Mulai dari keahlian mengatur agenda keluarga, memastikan semua melangkah tepat waktu, hingga keahlian bermusyawarah saat menghadapi beragam kebutuhan personil keluarga.
Kemampuan ini sebenarnya mencerminkan keahlian krusial seperti manajemen waktu, kepemimpinan, hingga pemahaman terhadap motivasi orang lain. Ini merupakan perihal nan sangat dibutuhkan di bumi profesional.
Peran Tempat Kerja dalam Mendukung Ibu
Salah satu argumen ibu susah mengembangkan pekerjaan adalah lantaran perihal tersebut terasa seperti “kemewahan” di tengah kesibukan sehari-hari.
Karena itu, support dari tempat kerja menjadi kunci. Laporan ini menyoroti tiga perihal utama nan bisa membantu ibu bekerja berkembang:
1. Fleksibilitas
Kemudahan untuk menyesuaikan waktu kerja, seperti izin menjemput anak alias bekerja dari rumah saat anak sakit, bisa sangat menentukan keberlanjutan karier.
2. Dukungan Individual
Peran pemimpin dan rekan kerja juga penting, misalnya dengan memahami kebutuhan orang tua alias menyesuaikan agenda kerja nan lebih ramah keluarga.

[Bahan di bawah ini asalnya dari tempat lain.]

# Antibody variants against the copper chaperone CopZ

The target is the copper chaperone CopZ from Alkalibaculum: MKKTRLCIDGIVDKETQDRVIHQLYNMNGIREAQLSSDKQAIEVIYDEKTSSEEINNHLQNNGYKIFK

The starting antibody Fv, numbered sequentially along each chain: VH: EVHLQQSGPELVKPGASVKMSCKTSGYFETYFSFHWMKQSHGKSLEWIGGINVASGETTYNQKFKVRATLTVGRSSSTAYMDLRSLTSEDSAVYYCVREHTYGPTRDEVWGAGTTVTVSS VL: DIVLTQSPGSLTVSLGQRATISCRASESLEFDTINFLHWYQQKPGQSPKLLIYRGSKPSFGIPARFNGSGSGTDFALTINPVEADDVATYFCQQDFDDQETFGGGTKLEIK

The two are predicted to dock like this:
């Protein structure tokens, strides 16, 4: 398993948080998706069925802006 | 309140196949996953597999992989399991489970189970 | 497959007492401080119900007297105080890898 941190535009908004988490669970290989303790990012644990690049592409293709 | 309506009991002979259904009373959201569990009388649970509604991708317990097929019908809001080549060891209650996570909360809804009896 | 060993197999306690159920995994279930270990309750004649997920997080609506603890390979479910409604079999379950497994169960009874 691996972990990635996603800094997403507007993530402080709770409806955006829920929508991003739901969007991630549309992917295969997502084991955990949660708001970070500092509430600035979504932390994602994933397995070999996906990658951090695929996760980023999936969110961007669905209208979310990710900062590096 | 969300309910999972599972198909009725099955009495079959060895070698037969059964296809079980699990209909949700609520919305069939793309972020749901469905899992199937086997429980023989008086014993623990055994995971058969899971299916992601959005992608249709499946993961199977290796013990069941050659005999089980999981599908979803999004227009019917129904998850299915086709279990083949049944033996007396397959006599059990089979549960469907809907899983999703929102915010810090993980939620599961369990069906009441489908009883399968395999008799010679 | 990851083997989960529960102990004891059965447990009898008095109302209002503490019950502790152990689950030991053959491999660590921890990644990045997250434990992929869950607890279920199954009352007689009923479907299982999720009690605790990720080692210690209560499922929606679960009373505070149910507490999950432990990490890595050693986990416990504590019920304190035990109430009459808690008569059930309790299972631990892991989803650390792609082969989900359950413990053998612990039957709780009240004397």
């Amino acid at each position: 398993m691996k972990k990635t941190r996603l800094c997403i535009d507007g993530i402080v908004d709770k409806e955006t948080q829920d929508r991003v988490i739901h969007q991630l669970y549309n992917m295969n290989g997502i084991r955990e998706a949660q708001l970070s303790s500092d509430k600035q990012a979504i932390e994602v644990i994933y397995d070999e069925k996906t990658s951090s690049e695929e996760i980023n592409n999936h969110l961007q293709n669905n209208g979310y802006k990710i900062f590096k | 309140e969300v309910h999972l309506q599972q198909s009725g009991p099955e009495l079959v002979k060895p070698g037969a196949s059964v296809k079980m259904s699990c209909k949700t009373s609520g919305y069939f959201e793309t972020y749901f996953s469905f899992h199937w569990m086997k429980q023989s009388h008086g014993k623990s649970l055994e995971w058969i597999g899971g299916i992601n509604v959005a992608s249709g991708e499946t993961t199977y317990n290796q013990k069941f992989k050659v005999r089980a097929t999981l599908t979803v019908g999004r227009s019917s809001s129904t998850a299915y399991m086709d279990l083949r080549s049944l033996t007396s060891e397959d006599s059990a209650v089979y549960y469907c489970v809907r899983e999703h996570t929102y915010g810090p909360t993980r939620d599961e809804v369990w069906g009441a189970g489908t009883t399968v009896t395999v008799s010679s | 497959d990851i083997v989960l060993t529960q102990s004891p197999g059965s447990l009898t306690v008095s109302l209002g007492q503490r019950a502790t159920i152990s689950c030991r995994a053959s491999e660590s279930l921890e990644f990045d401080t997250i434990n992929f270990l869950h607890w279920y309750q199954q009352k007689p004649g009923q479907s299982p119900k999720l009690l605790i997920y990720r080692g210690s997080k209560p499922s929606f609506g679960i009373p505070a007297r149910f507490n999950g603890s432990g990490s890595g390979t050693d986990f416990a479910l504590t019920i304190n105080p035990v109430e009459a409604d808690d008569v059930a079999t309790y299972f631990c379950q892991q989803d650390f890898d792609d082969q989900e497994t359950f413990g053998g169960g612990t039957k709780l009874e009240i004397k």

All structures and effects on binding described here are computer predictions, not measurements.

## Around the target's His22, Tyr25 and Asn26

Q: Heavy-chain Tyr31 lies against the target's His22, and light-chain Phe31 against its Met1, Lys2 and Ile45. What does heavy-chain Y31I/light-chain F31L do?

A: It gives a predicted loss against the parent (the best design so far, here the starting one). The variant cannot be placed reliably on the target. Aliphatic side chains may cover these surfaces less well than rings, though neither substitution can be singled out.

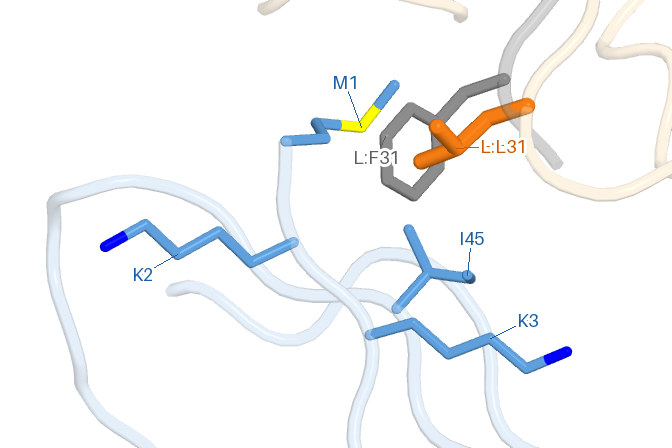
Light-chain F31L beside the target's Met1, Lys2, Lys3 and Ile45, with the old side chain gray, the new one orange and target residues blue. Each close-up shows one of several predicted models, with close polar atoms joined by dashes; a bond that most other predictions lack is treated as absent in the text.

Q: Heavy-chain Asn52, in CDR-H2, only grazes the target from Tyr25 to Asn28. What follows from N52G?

3. Pengembangan Keterampilan
Sebanyak 56% ibu berpenghasilan rendah menyebut pendidikan lanjutan alias training ahli dapat meningkatkan kesempatan pekerjaan mereka.
Ibu Bekerja Juga Bisa Berkembang
Meski tidak semua aspek bisa dikendalikan, ibu tetap dapat mengambil langkah untuk mengembangkan diri.
Dimulai dari menetapkan tujuan pekerjaan nan jelas, memperbarui keterampilan, hingga berani menunjukkan keahlian nan selama ini terasah dalam kehidupan sehari-hari.
Mencatat dan mengenali skill nan dimiliki juga bisa membantu ibu lebih percaya diri saat mencari kesempatan baru.
Selain itu, support dari komunitas—baik teman, keluarga, maupun lingkungan profesional—dapat menjadi sumber motivasi untuk terus melangkah.
Pada akhirnya, perjalanan pekerjaan ibu bekerja memang tidak selalu mudah. Namun, dengan support nan tepat dan kesadaran bakal potensi diri, kesempatan untuk berkembang tetap terbuka. Setuju, Moms?